Meeting of the Parliament 26 February 2025
No—it is not an either/or. The cabinet secretary would do well to reflect on the fact that many people use multiple modes of transport and that integration is therefore critical. It is disappointing that the Government always seems to see rail travel as being second to bus travel, when we need to invest in both. They do very different things.
For many people, the choices are stark. They either get the train and save time, but spend more money, get the bus and spend less money but waste time, or drive, if they are able to, and spend less money but waste more time sitting in traffic jams. Those are the real-world choices that are faced every morning by households, and none of those options properly serves the people or the economy. Public transport should be seamless and accessible, and it should be an affordable choice. I am concerned that rail is increasingly being seen as a premium form of travel for the few, rather than mass transit for the many.
It seems odd that, having successfully opened a new rail route to Levenmouth with the objective of tackling economic disadvantage, the Government is now allowing fare increases that will price many people out of the restored train services that communities fought for.
During our time in Government, the Scottish Greens worked to secure the removal of peak fares through the pilot scheme, which resulted in a shift in ticket prices for peak-time commuters and an average saving across all tickets of 17 per cent. Over the scheme’s duration, passenger numbers increased by nearly 7 per cent, and 4 million extra journeys were switched away from private cars. Awareness of rail as a viable travel option also increased, with 80 per cent of people who participated in the scheme stating that they were now making more trips by rail.
The Scottish Government has scrapped the pilot scheme, having cited a limited increase in passenger numbers and lack of modal shift towards rail travel. However, we all know that modal shifts take longer than a year-long pilot, and that multiple interventions are needed to support it.

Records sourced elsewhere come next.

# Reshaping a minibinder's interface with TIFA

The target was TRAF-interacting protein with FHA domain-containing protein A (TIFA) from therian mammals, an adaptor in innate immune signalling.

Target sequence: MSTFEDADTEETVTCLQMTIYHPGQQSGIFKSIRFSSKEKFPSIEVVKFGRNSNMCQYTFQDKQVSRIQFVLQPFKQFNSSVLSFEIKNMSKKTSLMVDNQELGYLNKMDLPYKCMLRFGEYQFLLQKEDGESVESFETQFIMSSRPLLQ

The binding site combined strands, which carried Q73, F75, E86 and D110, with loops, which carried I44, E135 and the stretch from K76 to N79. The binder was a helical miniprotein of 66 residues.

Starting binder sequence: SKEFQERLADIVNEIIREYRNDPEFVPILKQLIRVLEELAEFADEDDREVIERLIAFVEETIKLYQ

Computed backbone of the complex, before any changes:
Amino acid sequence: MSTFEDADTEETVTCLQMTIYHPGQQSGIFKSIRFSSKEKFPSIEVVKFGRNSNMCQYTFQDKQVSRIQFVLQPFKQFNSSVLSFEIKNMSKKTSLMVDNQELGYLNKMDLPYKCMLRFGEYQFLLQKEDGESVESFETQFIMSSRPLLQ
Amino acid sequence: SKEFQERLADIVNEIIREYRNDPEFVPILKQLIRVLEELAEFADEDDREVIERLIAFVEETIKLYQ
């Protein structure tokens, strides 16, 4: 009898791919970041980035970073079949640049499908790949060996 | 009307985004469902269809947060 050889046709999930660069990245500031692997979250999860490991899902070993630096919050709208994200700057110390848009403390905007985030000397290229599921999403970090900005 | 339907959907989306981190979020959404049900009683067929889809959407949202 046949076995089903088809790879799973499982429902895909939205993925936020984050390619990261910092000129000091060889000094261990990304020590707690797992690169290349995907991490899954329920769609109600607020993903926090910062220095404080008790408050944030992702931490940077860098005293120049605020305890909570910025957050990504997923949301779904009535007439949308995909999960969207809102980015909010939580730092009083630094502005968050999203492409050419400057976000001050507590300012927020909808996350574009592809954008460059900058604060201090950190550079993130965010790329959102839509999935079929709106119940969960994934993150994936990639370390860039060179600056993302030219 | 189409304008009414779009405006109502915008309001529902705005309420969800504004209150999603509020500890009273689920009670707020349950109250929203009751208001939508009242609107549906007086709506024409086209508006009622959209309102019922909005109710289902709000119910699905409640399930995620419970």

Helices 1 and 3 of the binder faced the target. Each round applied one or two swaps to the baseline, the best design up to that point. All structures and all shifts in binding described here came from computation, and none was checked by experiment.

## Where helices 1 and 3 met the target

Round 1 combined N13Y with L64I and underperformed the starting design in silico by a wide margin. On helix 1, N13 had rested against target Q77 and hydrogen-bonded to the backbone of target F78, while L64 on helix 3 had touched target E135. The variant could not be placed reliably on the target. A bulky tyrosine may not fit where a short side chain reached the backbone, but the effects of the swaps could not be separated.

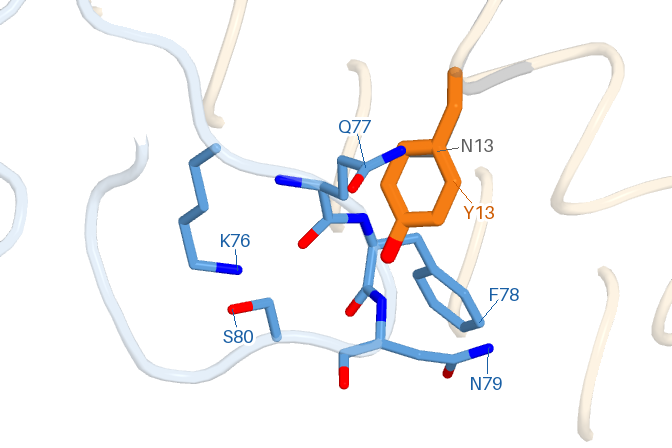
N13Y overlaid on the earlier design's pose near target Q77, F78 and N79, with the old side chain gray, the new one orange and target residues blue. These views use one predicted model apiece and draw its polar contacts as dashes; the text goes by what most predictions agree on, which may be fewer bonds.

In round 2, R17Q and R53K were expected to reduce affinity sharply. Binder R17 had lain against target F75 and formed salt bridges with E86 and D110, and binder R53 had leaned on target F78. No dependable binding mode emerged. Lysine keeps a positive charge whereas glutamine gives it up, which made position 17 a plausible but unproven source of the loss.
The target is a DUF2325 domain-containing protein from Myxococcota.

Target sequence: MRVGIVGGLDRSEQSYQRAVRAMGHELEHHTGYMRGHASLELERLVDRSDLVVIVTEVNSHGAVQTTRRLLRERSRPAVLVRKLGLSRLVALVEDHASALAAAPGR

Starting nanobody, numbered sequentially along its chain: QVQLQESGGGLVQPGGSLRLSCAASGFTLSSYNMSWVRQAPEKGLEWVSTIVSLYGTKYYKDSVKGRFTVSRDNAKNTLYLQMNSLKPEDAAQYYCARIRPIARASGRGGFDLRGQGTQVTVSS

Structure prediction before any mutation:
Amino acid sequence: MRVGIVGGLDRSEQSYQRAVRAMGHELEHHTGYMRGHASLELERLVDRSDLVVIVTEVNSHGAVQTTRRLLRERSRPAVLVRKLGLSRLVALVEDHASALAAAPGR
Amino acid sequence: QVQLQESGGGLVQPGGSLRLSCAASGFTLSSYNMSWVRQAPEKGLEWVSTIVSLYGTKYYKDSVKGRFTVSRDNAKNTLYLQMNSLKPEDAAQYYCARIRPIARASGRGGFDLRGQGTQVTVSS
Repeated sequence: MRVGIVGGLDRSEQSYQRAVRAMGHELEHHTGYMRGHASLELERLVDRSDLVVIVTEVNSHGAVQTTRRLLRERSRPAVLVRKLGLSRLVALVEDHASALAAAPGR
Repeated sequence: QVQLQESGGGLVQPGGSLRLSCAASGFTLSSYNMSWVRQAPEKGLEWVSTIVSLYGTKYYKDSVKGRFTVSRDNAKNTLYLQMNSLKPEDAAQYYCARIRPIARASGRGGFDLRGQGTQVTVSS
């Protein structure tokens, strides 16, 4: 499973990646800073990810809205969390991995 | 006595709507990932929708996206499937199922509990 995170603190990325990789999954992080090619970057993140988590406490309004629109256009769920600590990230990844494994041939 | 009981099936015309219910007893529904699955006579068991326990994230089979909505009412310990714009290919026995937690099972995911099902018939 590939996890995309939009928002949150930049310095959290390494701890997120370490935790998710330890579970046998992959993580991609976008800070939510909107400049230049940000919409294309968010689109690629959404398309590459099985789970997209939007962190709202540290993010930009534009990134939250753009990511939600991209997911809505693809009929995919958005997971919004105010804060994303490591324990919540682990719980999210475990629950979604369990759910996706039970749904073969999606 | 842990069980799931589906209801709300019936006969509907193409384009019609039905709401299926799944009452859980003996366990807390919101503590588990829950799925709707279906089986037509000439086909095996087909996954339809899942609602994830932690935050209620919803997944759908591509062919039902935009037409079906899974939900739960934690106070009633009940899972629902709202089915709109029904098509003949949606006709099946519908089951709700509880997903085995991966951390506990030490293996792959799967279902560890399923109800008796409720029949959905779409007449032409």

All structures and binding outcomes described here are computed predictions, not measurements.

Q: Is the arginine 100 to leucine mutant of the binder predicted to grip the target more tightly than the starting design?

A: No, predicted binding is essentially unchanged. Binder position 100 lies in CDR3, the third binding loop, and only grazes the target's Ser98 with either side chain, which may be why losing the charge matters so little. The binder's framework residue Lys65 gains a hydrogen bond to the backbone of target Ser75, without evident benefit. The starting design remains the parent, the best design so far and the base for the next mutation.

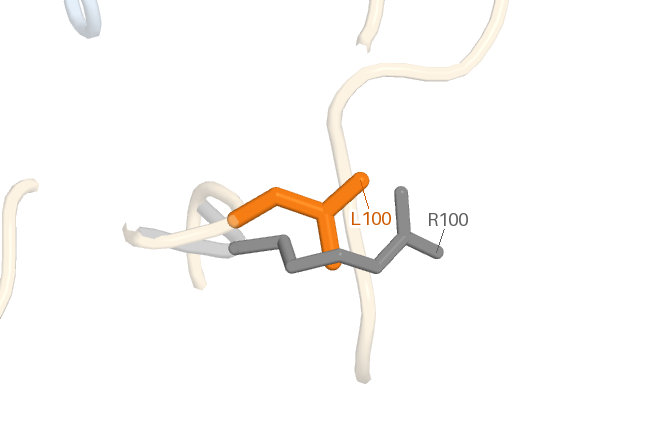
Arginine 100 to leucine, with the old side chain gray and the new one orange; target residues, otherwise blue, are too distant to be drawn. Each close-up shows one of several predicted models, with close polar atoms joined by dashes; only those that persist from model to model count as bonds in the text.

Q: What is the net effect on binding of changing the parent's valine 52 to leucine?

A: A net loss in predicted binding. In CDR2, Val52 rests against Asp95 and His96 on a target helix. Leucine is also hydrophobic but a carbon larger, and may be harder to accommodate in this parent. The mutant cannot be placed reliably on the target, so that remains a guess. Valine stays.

Few people would be tempted to change their job or sell a car based on a short-term pilot to reduce rail fares, so long-term certainty is important.
The cabinet secretary’s amendment indicates that the Transport for London off-peak trial’s results mirror those of the Scottish scheme, and cites them as proof that our scheme somehow did not work. However, TFL’s pilot ran only on Fridays for 13 weeks: it could hardly be called a trial at all.
The spiralling rail travel costs issue is not going away, and it goes way beyond what can be agreed in budget negotiations in a single parliamentary year. We need a real vision for Scotland’s railways from the Government, but above-inflation increases to complex rail fares that discriminate against workers should have no place in that vision.
I move,
That the Parliament believes that rail fares in Scotland must be cheaper; regrets the decision by the Scottish Government to end the off-peak all-day pilot in September 2024, despite an increase of passenger demand by 6.8% and an average 17% cost saving to passengers; understands that expensive and complex ticketing deters passengers from choosing to travel by train; acknowledges that, in order to fulfil the Scottish Government’s ambition of reducing car kilometres by 20% by 2030, rail services and public transport must be cheaper and more accessible, and calls, therefore, on the Scottish Government to reverse the 3.8% increase to rail fares coming into effect from 1 April 2025, to permanently remove peak-time rail fares, and to simplify public transport fares, through the introduction of integrated ticketing, as soon as possible.